■ Work task ■
Each line below from the one containing "# A minibinder" through the one containing "Structure prediction before" is to be given again exactly, and no line outside that span.

---- Records shown

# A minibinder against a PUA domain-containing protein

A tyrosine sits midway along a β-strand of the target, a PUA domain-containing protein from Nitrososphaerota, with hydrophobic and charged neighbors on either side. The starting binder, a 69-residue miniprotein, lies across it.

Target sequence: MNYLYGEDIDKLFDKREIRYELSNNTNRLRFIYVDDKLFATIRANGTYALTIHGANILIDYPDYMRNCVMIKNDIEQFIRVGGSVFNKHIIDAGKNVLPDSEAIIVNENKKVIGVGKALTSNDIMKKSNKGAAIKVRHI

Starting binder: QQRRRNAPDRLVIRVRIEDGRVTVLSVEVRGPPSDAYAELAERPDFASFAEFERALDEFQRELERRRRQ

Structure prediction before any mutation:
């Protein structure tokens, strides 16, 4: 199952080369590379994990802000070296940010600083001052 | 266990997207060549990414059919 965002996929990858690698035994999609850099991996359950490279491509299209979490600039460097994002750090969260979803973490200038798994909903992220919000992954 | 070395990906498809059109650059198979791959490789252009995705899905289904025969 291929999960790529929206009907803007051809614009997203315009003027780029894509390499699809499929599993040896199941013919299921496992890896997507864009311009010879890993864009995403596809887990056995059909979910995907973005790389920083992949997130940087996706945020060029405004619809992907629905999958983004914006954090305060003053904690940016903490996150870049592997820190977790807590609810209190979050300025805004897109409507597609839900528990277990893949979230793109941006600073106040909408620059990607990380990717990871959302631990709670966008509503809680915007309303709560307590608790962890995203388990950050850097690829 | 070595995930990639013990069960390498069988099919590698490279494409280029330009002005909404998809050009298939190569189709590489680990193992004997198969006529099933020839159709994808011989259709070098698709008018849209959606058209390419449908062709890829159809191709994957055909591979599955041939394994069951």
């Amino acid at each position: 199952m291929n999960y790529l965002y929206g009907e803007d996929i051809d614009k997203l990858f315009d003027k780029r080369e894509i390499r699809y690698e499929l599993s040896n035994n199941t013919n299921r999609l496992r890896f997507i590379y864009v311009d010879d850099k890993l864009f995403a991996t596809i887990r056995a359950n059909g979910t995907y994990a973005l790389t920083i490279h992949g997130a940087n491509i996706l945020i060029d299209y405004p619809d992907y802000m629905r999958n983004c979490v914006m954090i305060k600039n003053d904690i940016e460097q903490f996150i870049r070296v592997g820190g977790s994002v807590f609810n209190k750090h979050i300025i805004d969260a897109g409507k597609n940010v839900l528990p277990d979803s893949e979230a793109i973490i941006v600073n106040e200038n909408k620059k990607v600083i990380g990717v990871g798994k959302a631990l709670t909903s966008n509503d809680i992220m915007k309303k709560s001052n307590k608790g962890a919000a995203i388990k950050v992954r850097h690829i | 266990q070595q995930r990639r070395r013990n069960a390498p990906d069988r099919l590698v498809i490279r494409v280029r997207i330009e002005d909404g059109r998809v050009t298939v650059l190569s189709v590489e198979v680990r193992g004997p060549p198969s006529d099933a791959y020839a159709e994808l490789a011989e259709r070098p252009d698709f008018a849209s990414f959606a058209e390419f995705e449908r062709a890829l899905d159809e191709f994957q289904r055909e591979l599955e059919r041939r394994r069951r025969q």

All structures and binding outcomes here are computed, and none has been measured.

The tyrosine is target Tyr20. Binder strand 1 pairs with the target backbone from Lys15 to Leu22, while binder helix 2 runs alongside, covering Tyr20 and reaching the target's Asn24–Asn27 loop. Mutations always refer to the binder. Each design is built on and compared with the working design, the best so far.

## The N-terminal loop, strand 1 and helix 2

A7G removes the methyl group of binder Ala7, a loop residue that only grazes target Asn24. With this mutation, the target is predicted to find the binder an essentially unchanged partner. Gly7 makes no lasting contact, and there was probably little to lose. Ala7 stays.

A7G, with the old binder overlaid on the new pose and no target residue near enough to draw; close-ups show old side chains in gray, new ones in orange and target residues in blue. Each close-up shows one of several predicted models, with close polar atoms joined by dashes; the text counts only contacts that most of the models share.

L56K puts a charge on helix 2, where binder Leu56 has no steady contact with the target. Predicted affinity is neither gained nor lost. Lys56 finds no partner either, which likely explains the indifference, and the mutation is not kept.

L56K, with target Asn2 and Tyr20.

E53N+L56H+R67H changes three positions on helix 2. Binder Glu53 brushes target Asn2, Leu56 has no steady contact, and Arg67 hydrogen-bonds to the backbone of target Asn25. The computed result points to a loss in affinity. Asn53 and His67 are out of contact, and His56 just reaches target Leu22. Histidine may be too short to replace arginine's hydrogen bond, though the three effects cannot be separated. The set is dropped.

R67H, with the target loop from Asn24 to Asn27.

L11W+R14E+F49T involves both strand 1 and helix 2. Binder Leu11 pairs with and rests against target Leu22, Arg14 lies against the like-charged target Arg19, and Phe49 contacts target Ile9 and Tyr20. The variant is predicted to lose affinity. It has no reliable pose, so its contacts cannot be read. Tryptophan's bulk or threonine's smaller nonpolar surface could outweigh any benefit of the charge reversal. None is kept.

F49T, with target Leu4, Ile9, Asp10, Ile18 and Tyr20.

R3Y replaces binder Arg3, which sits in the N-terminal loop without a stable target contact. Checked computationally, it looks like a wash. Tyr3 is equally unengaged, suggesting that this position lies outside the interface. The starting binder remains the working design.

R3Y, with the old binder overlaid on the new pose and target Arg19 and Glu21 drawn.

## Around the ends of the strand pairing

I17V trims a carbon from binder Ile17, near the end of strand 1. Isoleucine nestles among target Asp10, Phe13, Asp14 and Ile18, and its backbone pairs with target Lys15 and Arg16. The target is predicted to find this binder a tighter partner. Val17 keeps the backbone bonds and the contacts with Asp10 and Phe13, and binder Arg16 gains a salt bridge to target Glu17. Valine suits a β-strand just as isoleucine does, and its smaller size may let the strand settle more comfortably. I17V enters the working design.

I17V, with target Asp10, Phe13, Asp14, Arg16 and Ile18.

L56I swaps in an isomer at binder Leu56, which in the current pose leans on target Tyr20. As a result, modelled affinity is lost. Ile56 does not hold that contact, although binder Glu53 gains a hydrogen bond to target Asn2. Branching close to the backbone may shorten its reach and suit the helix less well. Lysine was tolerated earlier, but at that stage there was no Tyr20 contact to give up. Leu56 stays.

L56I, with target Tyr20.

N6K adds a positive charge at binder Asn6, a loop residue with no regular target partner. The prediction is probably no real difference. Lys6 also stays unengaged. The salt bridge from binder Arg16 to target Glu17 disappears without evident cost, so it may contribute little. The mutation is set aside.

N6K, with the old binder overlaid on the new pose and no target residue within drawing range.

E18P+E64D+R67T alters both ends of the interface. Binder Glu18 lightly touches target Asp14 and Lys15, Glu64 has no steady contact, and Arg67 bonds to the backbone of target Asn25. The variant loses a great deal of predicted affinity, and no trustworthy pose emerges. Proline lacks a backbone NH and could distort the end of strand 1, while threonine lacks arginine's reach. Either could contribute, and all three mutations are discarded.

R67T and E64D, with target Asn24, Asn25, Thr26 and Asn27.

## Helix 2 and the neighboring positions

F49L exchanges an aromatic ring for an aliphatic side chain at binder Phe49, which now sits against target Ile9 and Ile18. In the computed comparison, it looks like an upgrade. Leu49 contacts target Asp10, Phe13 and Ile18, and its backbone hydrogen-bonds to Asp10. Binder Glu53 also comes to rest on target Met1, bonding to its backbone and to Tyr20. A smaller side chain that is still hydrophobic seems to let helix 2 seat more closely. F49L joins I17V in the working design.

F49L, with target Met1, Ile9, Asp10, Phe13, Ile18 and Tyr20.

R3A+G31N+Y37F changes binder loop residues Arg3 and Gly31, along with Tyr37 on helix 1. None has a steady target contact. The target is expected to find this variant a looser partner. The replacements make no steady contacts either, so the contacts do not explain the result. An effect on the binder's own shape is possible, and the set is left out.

--------
---- Records shown

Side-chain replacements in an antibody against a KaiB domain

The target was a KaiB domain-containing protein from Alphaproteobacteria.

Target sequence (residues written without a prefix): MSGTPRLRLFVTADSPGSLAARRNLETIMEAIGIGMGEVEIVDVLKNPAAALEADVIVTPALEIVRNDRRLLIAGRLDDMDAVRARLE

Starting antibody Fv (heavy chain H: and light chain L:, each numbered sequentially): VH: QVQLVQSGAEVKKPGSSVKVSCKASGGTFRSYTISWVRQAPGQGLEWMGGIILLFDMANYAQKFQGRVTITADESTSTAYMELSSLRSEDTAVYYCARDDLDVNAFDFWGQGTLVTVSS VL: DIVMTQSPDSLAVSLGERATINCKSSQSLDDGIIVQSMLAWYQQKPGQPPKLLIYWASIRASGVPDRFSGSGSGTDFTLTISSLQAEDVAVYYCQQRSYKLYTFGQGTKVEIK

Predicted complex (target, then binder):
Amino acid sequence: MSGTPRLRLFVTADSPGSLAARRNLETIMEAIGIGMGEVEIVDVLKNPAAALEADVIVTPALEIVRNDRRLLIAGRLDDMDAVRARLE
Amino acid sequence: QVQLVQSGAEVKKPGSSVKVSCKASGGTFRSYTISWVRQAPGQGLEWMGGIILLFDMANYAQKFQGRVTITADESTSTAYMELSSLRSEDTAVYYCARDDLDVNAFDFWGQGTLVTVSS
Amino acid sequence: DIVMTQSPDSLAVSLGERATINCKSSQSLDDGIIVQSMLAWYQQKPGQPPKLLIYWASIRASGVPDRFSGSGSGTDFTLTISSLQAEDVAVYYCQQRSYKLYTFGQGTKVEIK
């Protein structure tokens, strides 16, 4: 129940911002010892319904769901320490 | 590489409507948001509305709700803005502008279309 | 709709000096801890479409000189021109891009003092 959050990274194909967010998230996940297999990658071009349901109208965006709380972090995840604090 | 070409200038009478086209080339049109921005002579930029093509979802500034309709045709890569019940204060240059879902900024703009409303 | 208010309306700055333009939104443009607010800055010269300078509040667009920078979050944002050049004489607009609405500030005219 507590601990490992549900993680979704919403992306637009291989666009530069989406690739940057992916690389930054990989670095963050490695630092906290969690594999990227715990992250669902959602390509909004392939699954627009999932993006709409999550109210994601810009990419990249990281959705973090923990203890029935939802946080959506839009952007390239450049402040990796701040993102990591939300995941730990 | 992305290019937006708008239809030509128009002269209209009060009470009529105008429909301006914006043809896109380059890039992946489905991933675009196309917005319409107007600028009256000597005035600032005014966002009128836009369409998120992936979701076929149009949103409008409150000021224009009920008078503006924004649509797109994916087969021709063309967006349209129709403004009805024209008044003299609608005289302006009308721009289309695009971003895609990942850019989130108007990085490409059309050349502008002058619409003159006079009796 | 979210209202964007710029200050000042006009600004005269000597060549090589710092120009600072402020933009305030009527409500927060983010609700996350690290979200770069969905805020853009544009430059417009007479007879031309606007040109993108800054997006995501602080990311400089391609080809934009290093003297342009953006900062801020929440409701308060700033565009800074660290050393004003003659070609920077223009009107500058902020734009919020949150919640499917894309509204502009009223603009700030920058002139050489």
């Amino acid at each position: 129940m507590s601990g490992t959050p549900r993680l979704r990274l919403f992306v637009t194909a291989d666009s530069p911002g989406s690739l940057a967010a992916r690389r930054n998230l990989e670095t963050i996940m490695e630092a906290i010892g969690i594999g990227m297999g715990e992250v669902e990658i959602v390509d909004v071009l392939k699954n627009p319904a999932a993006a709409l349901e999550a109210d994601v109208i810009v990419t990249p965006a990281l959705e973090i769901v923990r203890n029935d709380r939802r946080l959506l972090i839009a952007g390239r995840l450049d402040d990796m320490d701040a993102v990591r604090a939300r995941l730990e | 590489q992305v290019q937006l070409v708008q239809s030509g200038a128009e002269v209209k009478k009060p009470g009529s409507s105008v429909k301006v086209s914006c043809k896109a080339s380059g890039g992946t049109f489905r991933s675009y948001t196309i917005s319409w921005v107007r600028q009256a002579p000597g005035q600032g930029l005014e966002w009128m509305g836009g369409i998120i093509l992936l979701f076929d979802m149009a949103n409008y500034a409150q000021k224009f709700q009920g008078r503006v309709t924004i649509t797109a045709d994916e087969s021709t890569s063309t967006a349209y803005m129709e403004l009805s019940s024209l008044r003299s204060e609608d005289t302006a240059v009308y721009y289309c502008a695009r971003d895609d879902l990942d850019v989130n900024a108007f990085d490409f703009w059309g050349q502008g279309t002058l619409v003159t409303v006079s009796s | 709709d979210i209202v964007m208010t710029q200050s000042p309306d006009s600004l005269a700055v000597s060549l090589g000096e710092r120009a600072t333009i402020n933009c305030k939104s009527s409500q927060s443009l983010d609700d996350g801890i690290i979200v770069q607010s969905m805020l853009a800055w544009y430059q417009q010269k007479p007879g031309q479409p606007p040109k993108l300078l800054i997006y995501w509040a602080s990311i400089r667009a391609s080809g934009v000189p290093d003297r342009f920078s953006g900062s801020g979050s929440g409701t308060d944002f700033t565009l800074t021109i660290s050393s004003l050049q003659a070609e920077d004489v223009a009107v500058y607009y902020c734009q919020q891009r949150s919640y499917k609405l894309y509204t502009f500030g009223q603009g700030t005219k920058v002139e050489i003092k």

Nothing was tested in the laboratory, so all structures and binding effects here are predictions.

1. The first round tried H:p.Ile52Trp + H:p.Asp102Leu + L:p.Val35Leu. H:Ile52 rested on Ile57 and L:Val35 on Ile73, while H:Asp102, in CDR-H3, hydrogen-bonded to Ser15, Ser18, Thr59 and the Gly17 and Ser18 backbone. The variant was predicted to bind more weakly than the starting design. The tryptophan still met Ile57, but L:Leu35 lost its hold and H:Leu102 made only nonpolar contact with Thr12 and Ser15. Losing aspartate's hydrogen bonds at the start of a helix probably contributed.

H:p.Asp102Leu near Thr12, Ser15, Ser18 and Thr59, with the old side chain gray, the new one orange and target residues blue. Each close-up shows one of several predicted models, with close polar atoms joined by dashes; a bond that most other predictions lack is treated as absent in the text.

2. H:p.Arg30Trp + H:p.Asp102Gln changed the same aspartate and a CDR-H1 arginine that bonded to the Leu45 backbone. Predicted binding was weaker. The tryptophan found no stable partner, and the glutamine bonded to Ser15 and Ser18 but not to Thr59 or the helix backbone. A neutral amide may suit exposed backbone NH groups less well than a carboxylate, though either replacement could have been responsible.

--------
---- Records shown

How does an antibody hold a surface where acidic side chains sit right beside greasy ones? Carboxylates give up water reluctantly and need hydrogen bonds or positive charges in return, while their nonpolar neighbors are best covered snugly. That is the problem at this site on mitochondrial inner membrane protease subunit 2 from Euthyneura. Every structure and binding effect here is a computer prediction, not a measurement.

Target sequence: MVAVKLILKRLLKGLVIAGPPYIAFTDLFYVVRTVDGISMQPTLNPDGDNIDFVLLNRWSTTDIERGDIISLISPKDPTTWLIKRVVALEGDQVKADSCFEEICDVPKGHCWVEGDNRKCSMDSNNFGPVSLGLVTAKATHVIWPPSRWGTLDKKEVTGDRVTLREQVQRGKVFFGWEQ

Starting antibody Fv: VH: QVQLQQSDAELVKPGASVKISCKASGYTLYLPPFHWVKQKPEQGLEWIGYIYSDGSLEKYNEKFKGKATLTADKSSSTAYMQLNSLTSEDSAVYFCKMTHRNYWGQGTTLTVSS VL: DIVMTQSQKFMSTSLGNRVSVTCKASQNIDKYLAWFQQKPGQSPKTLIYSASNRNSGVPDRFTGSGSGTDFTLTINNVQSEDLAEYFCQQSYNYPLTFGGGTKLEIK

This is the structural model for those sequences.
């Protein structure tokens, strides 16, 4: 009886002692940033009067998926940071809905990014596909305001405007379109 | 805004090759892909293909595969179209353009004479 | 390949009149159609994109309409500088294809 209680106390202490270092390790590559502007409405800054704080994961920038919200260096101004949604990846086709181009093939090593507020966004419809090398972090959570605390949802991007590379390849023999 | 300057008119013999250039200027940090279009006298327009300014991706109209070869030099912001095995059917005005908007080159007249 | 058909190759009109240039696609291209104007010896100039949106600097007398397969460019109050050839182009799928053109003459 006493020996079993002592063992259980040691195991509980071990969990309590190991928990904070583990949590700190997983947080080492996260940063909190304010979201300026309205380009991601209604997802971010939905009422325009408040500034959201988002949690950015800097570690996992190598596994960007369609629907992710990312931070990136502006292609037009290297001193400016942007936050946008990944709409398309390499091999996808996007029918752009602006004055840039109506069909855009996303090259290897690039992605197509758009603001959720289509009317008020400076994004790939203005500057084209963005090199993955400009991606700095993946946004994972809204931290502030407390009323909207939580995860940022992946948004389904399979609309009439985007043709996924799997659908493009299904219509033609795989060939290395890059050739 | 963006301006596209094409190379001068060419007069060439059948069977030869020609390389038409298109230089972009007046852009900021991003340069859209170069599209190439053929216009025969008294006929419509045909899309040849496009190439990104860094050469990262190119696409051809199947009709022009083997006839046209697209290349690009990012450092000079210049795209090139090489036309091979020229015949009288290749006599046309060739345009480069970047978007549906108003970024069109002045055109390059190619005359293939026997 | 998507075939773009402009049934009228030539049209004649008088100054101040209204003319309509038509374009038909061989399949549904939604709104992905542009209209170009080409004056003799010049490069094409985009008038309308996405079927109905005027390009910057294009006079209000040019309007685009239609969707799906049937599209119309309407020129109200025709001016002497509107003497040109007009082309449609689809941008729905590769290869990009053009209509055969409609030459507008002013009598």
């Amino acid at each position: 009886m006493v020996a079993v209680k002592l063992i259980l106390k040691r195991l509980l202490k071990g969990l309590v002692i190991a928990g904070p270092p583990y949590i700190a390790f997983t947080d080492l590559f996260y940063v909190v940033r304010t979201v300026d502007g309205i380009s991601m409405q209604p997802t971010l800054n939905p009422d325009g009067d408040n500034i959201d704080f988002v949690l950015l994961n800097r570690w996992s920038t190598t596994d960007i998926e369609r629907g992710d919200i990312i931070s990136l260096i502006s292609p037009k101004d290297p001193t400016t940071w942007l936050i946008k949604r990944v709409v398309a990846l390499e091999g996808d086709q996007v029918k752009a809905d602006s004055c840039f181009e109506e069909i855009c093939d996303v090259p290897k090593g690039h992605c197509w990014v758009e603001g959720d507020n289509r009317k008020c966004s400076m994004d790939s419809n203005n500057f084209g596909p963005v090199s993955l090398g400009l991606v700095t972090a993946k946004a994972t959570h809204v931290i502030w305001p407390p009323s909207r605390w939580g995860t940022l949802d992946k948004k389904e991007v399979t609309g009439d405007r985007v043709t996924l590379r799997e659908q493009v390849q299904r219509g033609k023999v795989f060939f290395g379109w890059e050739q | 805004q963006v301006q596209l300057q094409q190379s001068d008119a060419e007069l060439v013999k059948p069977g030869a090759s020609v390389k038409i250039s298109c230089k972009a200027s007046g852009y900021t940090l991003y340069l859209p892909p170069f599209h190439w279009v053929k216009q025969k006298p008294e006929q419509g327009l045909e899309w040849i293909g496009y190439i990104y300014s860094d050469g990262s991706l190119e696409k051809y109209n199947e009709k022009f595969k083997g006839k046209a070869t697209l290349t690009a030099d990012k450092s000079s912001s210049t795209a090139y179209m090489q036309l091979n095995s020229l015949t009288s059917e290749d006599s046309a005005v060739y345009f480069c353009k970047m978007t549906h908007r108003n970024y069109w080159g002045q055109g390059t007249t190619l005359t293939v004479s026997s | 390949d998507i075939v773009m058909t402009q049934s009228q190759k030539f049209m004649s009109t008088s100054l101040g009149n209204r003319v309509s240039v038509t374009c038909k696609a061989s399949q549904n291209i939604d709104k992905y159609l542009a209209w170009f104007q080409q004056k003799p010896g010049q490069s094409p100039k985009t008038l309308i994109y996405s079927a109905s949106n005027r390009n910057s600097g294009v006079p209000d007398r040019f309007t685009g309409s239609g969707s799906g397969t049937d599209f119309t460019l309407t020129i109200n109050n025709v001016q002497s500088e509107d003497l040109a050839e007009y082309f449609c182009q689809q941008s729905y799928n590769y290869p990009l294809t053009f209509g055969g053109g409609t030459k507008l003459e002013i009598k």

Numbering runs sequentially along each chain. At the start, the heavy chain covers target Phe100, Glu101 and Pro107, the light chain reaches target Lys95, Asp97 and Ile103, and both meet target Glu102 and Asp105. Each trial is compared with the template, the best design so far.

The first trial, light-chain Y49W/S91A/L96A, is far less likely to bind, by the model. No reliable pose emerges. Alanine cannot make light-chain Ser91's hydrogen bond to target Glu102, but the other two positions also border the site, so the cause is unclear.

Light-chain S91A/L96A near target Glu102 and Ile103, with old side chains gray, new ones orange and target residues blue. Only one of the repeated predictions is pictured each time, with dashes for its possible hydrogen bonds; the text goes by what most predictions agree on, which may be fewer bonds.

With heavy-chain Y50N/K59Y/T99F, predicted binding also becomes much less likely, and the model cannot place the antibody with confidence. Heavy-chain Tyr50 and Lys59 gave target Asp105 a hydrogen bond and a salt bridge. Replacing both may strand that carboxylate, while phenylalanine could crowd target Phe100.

--------

■ Solved exercise ■
# A minibinder against a PUA domain-containing protein

A tyrosine sits midway along a β-strand of the target, a PUA domain-containing protein from Nitrososphaerota, with hydrophobic and charged neighbors on either side. The starting binder, a 69-residue miniprotein, lies across it.

Target sequence: MNYLYGEDIDKLFDKREIRYELSNNTNRLRFIYVDDKLFATIRANGTYALTIHGANILIDYPDYMRNCVMIKNDIEQFIRVGGSVFNKHIIDAGKNVLPDSEAIIVNENKKVIGVGKALTSNDIMKKSNKGAAIKVRHI

Starting binder: QQRRRNAPDRLVIRVRIEDGRVTVLSVEVRGPPSDAYAELAERPDFASFAEFERALDEFQRELERRRRQ

Structure prediction before any mutation:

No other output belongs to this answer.